Wenn ein Hotel von sich behaupten kann, den Charakter einer Stadt stilvoll und pointiert einzufangen, dann ist es das Hotel Hans in Kopenhagen. Warum es die neue Top-Adresse in der dänischen Hauptstadt ist.
Dort, wo das kreative, raue Nørrebro auf das klassische, grüne Frederiksberg trifft, entsteht ein Ort, der weit mehr ist als blosse Unterkunft. Das historische Backsteingebäude aus dem Jahr 1900 – entworfen von Emil Blichfeldt, dem Architekten des ikonischen Tivoli-Eingangs – wurde mit dramatischer Geste und viel Feinsinn zu einem Boutiquehotel transformiert, das die Dualität der Stadt feiert: Im neuen Hotel Hans trifft Avantgarde auf Altbau und Asphaltpoesie auf Marmoreleganz.

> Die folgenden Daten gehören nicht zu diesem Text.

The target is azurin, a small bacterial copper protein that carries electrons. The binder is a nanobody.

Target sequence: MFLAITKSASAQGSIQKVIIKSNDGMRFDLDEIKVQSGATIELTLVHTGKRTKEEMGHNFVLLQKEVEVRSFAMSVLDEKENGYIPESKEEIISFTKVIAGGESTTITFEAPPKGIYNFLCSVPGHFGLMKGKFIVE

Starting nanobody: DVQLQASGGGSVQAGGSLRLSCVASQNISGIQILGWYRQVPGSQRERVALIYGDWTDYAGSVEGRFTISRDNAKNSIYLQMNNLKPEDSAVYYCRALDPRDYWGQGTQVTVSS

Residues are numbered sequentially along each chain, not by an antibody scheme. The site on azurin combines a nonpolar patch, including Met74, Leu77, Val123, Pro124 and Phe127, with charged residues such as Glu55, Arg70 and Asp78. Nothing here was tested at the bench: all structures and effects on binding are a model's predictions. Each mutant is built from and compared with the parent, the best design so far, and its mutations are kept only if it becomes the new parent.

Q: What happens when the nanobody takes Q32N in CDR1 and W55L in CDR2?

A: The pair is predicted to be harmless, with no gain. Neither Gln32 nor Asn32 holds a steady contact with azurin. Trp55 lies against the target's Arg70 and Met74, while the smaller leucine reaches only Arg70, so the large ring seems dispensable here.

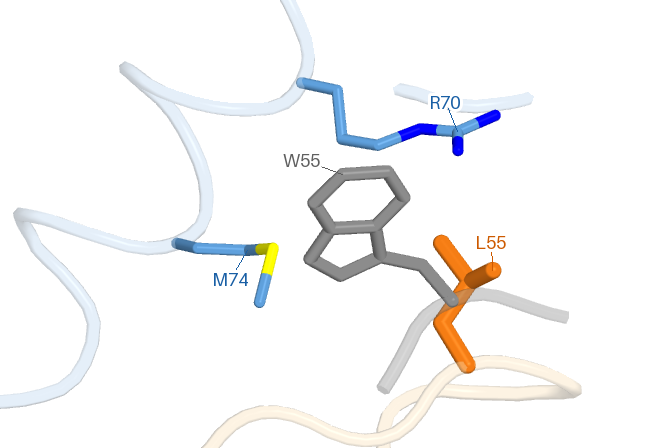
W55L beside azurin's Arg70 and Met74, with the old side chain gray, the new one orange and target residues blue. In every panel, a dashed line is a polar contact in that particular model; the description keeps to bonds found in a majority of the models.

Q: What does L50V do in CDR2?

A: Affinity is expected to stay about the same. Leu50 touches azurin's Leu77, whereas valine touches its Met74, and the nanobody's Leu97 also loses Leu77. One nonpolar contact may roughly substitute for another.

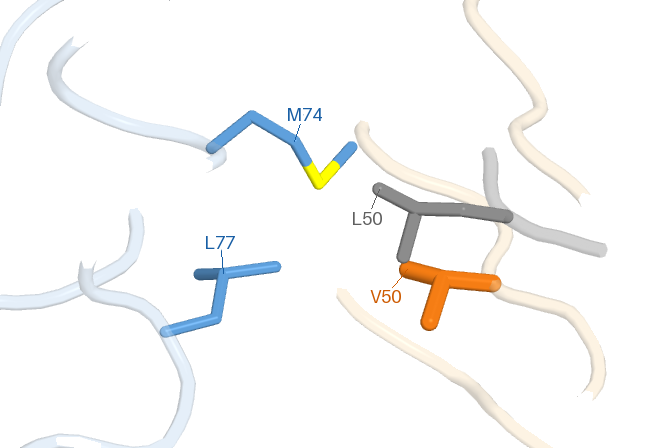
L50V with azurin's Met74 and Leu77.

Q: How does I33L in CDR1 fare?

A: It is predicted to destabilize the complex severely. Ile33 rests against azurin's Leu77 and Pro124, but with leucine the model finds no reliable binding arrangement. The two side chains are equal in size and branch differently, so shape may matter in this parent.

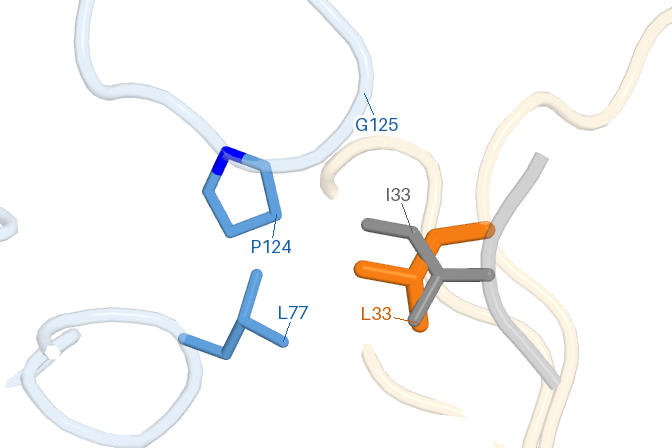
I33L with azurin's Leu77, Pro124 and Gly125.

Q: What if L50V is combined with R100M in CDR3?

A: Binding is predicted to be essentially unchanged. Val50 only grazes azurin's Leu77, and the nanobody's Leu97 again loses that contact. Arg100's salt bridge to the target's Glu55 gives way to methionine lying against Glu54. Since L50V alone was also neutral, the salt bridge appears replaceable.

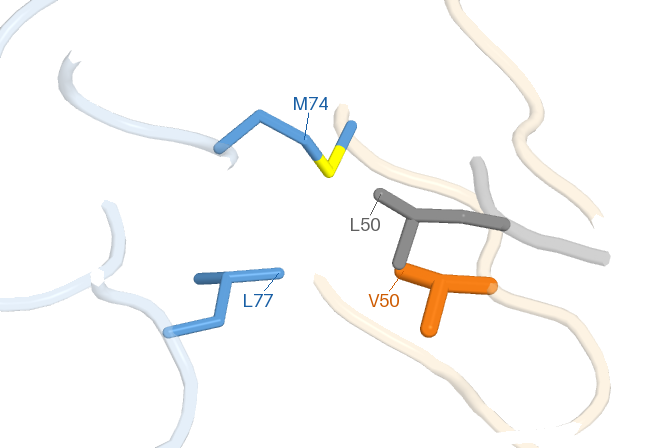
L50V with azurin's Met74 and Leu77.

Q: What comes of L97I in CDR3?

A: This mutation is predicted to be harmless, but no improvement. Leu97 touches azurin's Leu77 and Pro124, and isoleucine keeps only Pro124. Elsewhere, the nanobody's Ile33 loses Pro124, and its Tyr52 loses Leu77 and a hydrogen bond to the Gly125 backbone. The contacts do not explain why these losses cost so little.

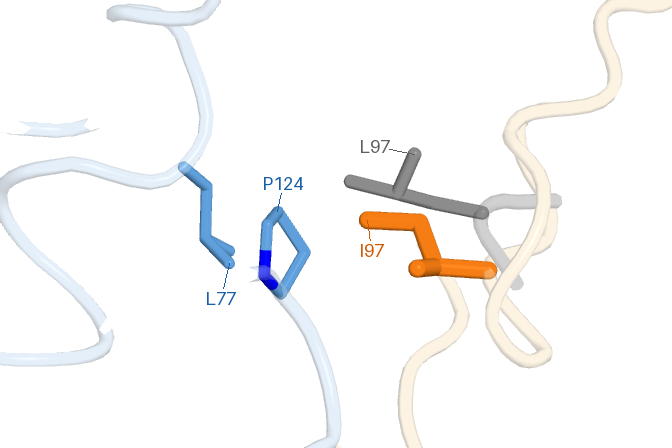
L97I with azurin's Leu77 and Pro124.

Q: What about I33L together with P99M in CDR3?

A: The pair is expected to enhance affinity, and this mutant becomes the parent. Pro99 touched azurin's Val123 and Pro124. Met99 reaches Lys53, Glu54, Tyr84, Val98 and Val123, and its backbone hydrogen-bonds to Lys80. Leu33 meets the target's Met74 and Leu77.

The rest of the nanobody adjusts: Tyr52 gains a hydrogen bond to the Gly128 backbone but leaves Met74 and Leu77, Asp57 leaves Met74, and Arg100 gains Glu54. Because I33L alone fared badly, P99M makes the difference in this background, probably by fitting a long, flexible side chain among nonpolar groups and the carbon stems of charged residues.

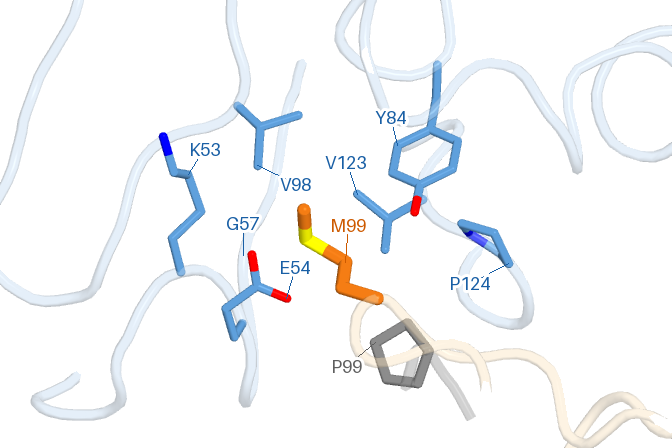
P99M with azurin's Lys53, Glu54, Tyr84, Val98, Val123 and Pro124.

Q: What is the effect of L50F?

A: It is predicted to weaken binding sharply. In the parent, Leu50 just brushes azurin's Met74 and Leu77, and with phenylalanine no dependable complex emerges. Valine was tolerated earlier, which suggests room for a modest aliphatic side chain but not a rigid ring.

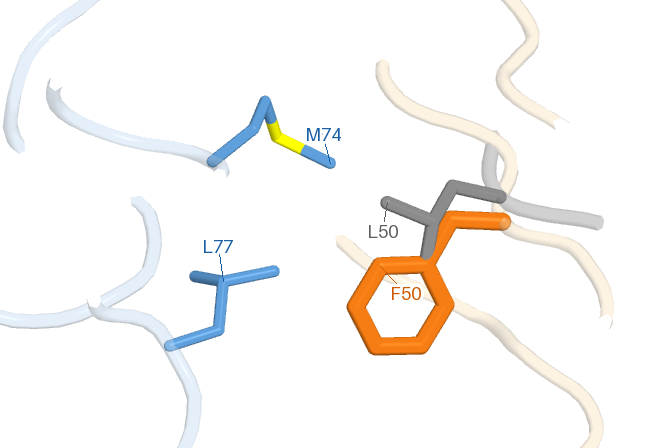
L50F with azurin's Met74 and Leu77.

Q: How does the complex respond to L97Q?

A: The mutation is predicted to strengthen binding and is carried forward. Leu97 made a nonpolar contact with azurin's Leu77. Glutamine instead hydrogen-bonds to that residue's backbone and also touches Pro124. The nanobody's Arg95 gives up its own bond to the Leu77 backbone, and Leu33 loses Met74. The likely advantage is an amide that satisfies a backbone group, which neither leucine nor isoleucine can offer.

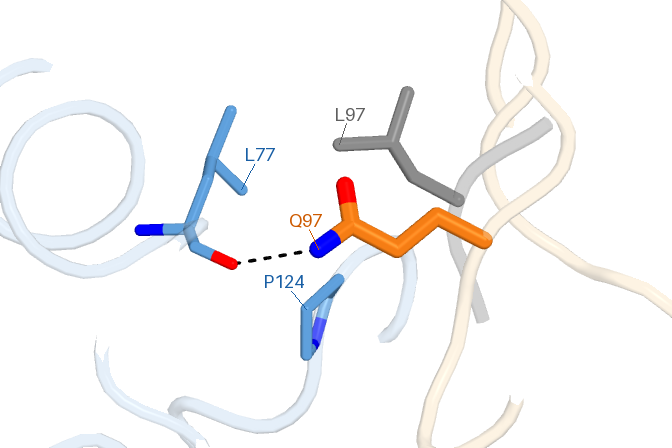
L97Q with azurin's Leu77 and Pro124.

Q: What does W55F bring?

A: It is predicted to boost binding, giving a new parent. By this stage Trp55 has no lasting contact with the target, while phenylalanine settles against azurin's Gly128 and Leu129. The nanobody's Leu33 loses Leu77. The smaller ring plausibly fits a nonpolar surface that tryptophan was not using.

Schon beim Betreten spürt man: Hier geht es nicht um gefällige Harmonien, sondern um kraftvolle Gegensätze. Sichtbeton, industrielle Leuchten, grafische Kunstobjekte und asphaltähnliche Böden lassen den Geist Nørrebros durch die Räume ziehen. Gleichzeitig sorgen grüner Marmor, weich fallende Vorhänge, skulpturale Treppenaufgänge und massgefertigte Möbel für einen eleganten Kontrapunkt. Dieses Spiel aus Materialien und Texturen erzählt nicht nur von zwei Stadtteilen, sondern von einem sehr zeitgemässen Designverständnis.
Im Herzen des Hauses
Das Herzstück des Hauses ist die offen gestaltete Lobby-Bar – tagsüber ein lässiges Café mit Blick auf die Strasse, abends ein vibrierender Treffpunkt für Nachtschwärmer, Reisende und Locals. Wer sich zurückziehen möchte, findet auf der begrünten urban terrace eine stille Oase, in der Glyzinien über Marmorplatten ranken und Kopenhagen leise in den Hintergrund tritt. Ein Zwischenraum, der wie geschaffen ist für Gespräche bei Naturwein, stille Gedanken oder ein Kapitel im Lieblingsbuch.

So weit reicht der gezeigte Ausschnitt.